The concepts of this 3-DOF system with a dynamic absorber are actually a fundamental language common to various engineering fields dealing with vibration and waves. First, consider acoustics and noise control. Vibrations in walls or machine panels generate sound. Suppressing this structural vibration with a dynamic absorber (often called a 'damping sheet' or 'tuned mass' in this context) directly reduces noise. Lowering a peak in the frequency response directly corresponds to cutting a noise peak at a specific frequency.
Next, the connection to control engineering, particularly 'vibration control', is deep. The absorber in this simulator is a classic example of passive control. In contrast, active vibration control uses sensors and actuators to apply a real-time counteracting force. The fundamental goal—"altering the system's resonance characteristics to suppress undesirable response"—is the same. Analyzing the vibration modes of a passive system, like this one, is often the first step in designing active control.

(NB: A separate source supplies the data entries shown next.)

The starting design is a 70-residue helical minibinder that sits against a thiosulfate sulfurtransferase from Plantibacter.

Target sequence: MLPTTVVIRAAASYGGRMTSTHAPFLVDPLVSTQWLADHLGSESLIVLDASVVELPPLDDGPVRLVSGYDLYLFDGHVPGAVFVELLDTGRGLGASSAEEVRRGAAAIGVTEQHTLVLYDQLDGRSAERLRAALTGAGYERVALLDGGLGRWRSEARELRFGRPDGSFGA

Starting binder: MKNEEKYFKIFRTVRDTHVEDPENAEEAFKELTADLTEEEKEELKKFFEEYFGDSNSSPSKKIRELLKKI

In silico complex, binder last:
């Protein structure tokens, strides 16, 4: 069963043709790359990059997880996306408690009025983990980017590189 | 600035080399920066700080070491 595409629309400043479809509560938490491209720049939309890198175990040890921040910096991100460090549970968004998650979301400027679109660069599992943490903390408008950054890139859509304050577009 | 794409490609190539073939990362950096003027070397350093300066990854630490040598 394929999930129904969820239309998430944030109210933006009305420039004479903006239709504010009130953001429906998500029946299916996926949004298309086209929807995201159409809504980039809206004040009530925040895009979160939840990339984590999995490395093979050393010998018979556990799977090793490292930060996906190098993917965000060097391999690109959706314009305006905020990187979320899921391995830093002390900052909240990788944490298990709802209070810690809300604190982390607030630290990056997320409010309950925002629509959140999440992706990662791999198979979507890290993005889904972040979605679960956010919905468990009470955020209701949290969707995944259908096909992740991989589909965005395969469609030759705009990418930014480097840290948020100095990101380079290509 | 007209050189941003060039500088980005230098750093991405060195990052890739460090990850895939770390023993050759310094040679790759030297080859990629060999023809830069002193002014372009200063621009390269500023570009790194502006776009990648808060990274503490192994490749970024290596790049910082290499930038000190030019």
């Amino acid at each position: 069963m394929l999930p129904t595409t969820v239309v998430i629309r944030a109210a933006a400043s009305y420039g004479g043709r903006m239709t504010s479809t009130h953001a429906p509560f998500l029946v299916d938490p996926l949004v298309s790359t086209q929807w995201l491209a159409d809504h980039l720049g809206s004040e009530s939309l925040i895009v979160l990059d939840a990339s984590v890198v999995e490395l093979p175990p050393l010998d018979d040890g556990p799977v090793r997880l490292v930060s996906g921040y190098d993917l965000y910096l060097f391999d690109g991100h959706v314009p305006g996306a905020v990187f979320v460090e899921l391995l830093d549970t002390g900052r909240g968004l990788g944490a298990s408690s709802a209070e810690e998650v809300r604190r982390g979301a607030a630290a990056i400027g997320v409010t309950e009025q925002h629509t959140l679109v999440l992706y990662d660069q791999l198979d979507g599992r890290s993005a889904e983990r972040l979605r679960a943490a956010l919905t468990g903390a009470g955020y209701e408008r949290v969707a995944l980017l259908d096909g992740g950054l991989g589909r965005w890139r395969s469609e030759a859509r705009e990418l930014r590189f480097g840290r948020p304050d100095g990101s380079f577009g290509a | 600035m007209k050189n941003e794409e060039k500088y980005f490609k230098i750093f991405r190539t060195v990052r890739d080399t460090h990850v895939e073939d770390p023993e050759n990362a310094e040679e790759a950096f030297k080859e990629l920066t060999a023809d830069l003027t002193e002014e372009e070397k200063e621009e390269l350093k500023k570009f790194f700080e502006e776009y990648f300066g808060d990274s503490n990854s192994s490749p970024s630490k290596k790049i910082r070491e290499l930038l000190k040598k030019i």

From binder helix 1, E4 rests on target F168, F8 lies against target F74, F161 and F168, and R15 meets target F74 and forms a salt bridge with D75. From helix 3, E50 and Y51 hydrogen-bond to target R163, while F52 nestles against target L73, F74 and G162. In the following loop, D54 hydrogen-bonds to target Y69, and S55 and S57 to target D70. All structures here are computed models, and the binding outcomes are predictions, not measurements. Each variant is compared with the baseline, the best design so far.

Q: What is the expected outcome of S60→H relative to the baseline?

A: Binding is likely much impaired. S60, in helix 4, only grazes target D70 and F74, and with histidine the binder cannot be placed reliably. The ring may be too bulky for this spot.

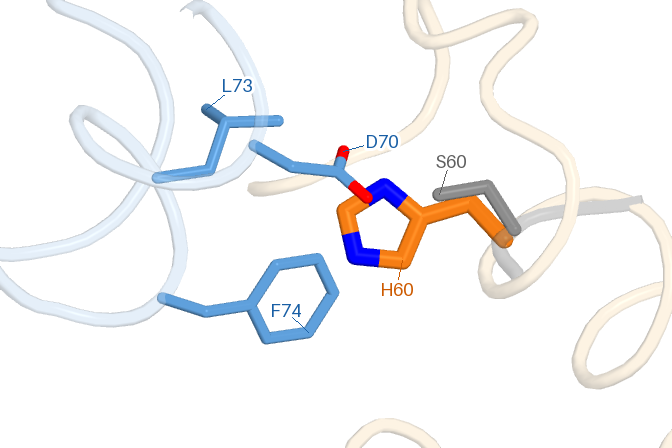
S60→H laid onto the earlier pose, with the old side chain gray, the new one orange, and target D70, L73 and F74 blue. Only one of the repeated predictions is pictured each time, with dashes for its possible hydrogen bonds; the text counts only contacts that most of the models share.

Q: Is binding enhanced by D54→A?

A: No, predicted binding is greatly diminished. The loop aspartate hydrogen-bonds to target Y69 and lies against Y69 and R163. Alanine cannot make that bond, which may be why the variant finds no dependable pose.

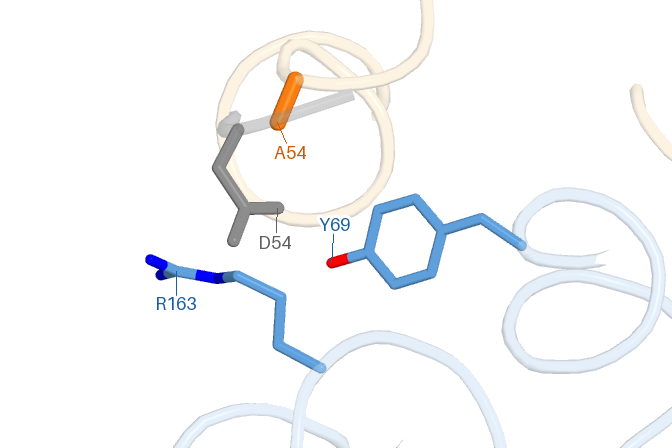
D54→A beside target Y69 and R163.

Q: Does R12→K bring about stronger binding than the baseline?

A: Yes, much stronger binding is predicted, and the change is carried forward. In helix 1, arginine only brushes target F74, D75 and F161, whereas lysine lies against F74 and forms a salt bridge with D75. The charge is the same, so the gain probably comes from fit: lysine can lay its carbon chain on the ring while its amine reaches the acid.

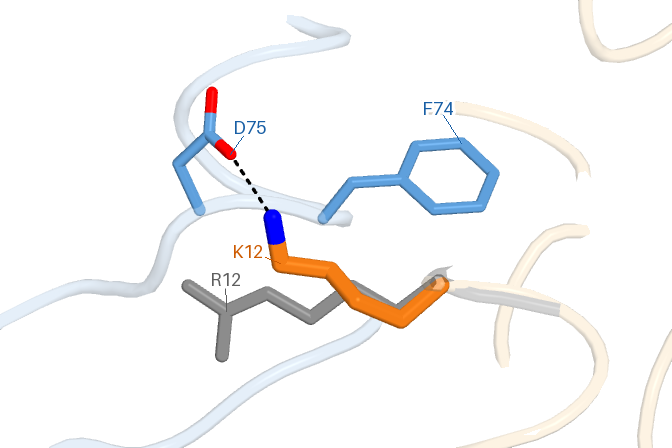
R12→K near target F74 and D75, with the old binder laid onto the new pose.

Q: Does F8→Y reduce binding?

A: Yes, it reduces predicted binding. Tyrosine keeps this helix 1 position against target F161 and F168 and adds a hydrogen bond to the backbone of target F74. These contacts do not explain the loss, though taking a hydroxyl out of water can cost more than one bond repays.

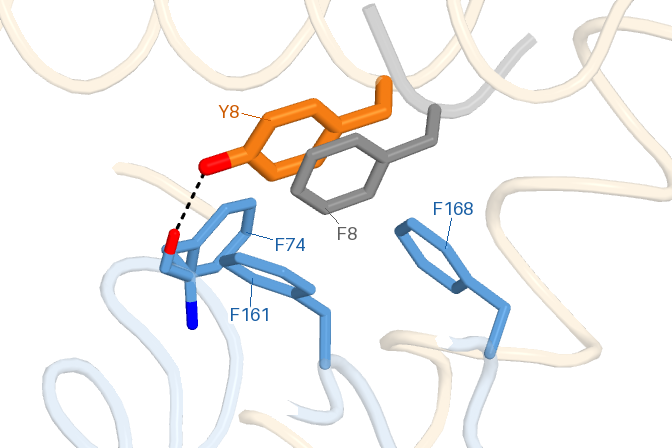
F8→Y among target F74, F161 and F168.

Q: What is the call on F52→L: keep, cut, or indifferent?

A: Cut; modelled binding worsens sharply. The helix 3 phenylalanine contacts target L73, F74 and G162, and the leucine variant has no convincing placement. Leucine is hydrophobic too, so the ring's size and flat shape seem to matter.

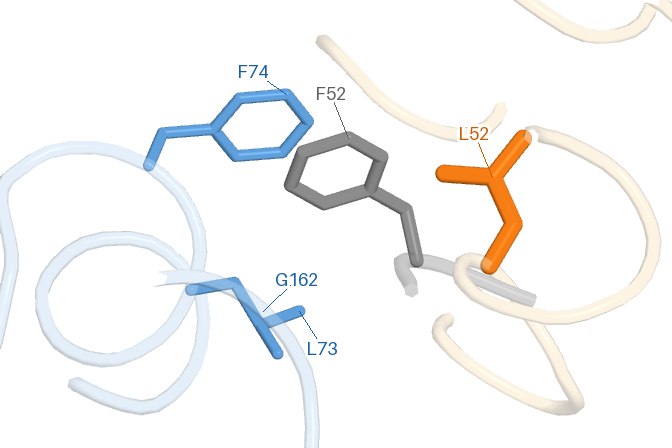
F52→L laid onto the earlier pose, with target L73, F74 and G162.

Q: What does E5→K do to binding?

Furthermore, there's an analogy with electrical circuit filter design. The equations of motion for a mass-spring-damper system and the circuit equations for an inductor(L)-capacitor(C)-resistor(R) network are mathematically identical. The frequency response curve you see in this simulator is essentially the characteristic of a band-stop or notch filter in electrical terms. Understanding that the idea of removing only a specific frequency component (noise) is remarkably similar across mechanical and electrical systems can really broaden your perspective.
Once you've grasped the principle with this simulator, consider exploring vibrations of continuous systems. We've dealt with discrete masses and springs, but real beams and plates have mass and stiffness distributed continuously. While such continuous systems have infinite vibration modes, they can be approximated by a finite number of discrete masses (the concept behind the Finite Element Method). A good starting point is to study the relationship between continuous and discrete systems with simple problems like, "How does the natural frequency change if you add a mass to the tip of a cantilever beam?"
Mathematically, deepening your understanding of matrix eigenvalue problems connects everything. The equation $(K-\omega^2 M)\phi=0$ that the simulator solves is the system's "design fingerprint." Try writing out the specific contents of the mass matrix M and stiffness matrix K (including the meaning of off-diagonal terms) and manually tracing how the eigenvalues ω² (square of natural frequencies) and eigenvectors φ (vibration modes) are determined. This is excellent practice. For instance, if you make spring k₂ extremely stiff (a rigid connection), the two masses move as one, effectively reducing the degrees of freedom. Use the simulator to investigate how this phenomenon manifests in the matrix values to deepen your understanding.
Finally, for a practical next step, look into modal damping for multi-degree-of-freedom systems. With the proportional damping used here, you cannot assign different damping ratios to individual modes. However, in real structures, damping often varies greatly between lower and higher modes due to material and joint properties. Analyzing such non-proportionally damped systems and applying damping ratios obtained from experimental modal analysis to design is where practical engineering skill shines. Once you've solidified the basics with this tool, I encourage you to step into that world.